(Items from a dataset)
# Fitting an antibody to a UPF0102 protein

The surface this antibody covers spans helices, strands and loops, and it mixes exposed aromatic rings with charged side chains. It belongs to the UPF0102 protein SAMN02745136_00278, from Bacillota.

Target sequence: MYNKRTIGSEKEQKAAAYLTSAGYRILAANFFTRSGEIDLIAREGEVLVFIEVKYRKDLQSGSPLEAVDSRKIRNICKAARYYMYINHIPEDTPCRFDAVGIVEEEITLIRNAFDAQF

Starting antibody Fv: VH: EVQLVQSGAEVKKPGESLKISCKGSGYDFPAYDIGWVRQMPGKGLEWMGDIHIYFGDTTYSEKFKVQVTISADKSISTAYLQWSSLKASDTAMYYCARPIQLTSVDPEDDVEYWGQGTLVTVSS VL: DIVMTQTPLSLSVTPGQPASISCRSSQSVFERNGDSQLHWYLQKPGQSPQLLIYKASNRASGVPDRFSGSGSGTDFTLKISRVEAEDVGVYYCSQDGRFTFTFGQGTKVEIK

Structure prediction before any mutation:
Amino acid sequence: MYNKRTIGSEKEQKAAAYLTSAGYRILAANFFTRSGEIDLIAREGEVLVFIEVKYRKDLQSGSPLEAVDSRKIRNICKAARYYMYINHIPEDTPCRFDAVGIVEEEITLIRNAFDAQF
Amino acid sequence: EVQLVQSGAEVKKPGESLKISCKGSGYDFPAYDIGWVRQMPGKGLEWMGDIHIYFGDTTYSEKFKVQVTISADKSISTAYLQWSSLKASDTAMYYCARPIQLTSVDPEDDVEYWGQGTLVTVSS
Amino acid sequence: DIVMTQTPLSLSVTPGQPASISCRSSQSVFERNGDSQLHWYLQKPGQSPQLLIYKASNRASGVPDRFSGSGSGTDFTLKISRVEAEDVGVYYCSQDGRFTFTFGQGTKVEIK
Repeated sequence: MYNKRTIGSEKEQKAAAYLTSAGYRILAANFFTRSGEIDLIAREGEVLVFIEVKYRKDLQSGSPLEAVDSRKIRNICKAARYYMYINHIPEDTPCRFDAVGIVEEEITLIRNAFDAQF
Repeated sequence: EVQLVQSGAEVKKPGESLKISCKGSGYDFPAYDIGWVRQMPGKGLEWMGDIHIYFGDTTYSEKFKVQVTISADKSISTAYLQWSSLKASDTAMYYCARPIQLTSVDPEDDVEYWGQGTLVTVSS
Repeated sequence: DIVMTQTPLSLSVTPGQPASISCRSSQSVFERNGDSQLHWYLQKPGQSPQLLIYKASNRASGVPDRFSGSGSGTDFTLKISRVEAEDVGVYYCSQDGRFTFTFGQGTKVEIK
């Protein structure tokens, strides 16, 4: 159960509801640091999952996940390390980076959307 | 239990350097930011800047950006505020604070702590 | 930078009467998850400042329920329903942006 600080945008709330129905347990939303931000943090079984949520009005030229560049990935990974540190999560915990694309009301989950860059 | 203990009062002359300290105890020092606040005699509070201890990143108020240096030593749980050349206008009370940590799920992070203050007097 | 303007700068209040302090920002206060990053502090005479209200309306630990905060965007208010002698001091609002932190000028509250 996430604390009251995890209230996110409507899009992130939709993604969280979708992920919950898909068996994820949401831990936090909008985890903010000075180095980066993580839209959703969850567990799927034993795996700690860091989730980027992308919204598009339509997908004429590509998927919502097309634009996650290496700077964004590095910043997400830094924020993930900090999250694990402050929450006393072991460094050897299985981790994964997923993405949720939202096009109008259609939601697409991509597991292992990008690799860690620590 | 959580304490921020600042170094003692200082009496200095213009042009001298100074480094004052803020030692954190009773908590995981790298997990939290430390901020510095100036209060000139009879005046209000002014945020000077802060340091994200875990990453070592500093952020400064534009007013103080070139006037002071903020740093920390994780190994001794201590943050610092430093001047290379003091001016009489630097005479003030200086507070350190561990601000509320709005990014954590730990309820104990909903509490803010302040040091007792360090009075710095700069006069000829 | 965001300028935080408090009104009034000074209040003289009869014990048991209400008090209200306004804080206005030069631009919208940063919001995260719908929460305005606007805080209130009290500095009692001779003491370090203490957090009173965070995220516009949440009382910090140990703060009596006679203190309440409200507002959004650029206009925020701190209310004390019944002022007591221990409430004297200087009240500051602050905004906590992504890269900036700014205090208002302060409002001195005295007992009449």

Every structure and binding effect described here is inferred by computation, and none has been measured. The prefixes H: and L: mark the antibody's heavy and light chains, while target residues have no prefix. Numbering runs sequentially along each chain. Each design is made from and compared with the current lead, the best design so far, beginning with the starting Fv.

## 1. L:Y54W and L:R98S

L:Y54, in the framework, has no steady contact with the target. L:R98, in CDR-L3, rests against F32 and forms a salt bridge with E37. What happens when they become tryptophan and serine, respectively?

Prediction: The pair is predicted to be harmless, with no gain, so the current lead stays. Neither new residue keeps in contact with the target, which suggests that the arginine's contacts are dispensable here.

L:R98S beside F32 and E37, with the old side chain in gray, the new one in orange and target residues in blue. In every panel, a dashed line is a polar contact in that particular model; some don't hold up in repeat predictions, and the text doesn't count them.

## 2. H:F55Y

• **Your assignment**
For this task, print the records again exactly as they appear.

• **Written reply**
# Fitting an antibody to a UPF0102 protein

The surface this antibody covers spans helices, strands and loops, and it mixes exposed aromatic rings with charged side chains. It belongs to the UPF0102 protein SAMN02745136_00278, from Bacillota.

Target sequence: MYNKRTIGSEKEQKAAAYLTSAGYRILAANFFTRSGEIDLIAREGEVLVFIEVKYRKDLQSGSPLEAVDSRKIRNICKAARYYMYINHIPEDTPCRFDAVGIVEEEITLIRNAFDAQF

Starting antibody Fv: VH: EVQLVQSGAEVKKPGESLKISCKGSGYDFPAYDIGWVRQMPGKGLEWMGDIHIYFGDTTYSEKFKVQVTISADKSISTAYLQWSSLKASDTAMYYCARPIQLTSVDPEDDVEYWGQGTLVTVSS VL: DIVMTQTPLSLSVTPGQPASISCRSSQSVFERNGDSQLHWYLQKPGQSPQLLIYKASNRASGVPDRFSGSGSGTDFTLKISRVEAEDVGVYYCSQDGRFTFTFGQGTKVEIK

Structure prediction before any mutation:
Amino acid sequence: MYNKRTIGSEKEQKAAAYLTSAGYRILAANFFTRSGEIDLIAREGEVLVFIEVKYRKDLQSGSPLEAVDSRKIRNICKAARYYMYINHIPEDTPCRFDAVGIVEEEITLIRNAFDAQF
Amino acid sequence: EVQLVQSGAEVKKPGESLKISCKGSGYDFPAYDIGWVRQMPGKGLEWMGDIHIYFGDTTYSEKFKVQVTISADKSISTAYLQWSSLKASDTAMYYCARPIQLTSVDPEDDVEYWGQGTLVTVSS
Amino acid sequence: DIVMTQTPLSLSVTPGQPASISCRSSQSVFERNGDSQLHWYLQKPGQSPQLLIYKASNRASGVPDRFSGSGSGTDFTLKISRVEAEDVGVYYCSQDGRFTFTFGQGTKVEIK
Repeated sequence: MYNKRTIGSEKEQKAAAYLTSAGYRILAANFFTRSGEIDLIAREGEVLVFIEVKYRKDLQSGSPLEAVDSRKIRNICKAARYYMYINHIPEDTPCRFDAVGIVEEEITLIRNAFDAQF
Repeated sequence: EVQLVQSGAEVKKPGESLKISCKGSGYDFPAYDIGWVRQMPGKGLEWMGDIHIYFGDTTYSEKFKVQVTISADKSISTAYLQWSSLKASDTAMYYCARPIQLTSVDPEDDVEYWGQGTLVTVSS
Repeated sequence: DIVMTQTPLSLSVTPGQPASISCRSSQSVFERNGDSQLHWYLQKPGQSPQLLIYKASNRASGVPDRFSGSGSGTDFTLKISRVEAEDVGVYYCSQDGRFTFTFGQGTKVEIK
């Protein structure tokens, strides 16, 4: 159960509801640091999952996940390390980076959307 | 239990350097930011800047950006505020604070702590 | 930078009467998850400042329920329903942006 600080945008709330129905347990939303931000943090079984949520009005030229560049990935990974540190999560915990694309009301989950860059 | 203990009062002359300290105890020092606040005699509070201890990143108020240096030593749980050349206008009370940590799920992070203050007097 | 303007700068209040302090920002206060990053502090005479209200309306630990905060965007208010002698001091609002932190000028509250 996430604390009251995890209230996110409507899009992130939709993604969280979708992920919950898909068996994820949401831990936090909008985890903010000075180095980066993580839209959703969850567990799927034993795996700690860091989730980027992308919204598009339509997908004429590509998927919502097309634009996650290496700077964004590095910043997400830094924020993930900090999250694990402050929450006393072991460094050897299985981790994964997923993405949720939202096009109008259609939601697409991509597991292992990008690799860690620590 | 959580304490921020600042170094003692200082009496200095213009042009001298100074480094004052803020030692954190009773908590995981790298997990939290430390901020510095100036209060000139009879005046209000002014945020000077802060340091994200875990990453070592500093952020400064534009007013103080070139006037002071903020740093920390994780190994001794201590943050610092430093001047290379003091001016009489630097005479003030200086507070350190561990601000509320709005990014954590730990309820104990909903509490803010302040040091007792360090009075710095700069006069000829 | 965001300028935080408090009104009034000074209040003289009869014990048991209400008090209200306004804080206005030069631009919208940063919001995260719908929460305005606007805080209130009290500095009692001779003491370090203490957090009173965070995220516009949440009382910090140990703060009596006679203190309440409200507002959004650029206009925020701190209310004390019944002022007591221990409430004297200087009240500051602050905004906590992504890269900036700014205090208002302060409002001195005295007992009449």

Every structure and binding effect described here is inferred by computation, and none has been measured. The prefixes H: and L: mark the antibody's heavy and light chains, while target residues have no prefix. Numbering runs sequentially along each chain. Each design is made from and compared with the current lead, the best design so far, beginning with the starting Fv.

## 1. L:Y54W and L:R98S

L:Y54, in the framework, has no steady contact with the target. L:R98, in CDR-L3, rests against F32 and forms a salt bridge with E37. What happens when they become tryptophan and serine, respectively?

Prediction: The pair is predicted to be harmless, with no gain, so the current lead stays. Neither new residue keeps in contact with the target, which suggests that the arginine's contacts are dispensable here.

L:R98S beside F32 and E37, with the old side chain in gray, the new one in orange and target residues in blue. In every panel, a dashed line is a polar contact in that particular model; some don't hold up in repeat predictions, and the text doesn't count them.

## 2. H:F55Y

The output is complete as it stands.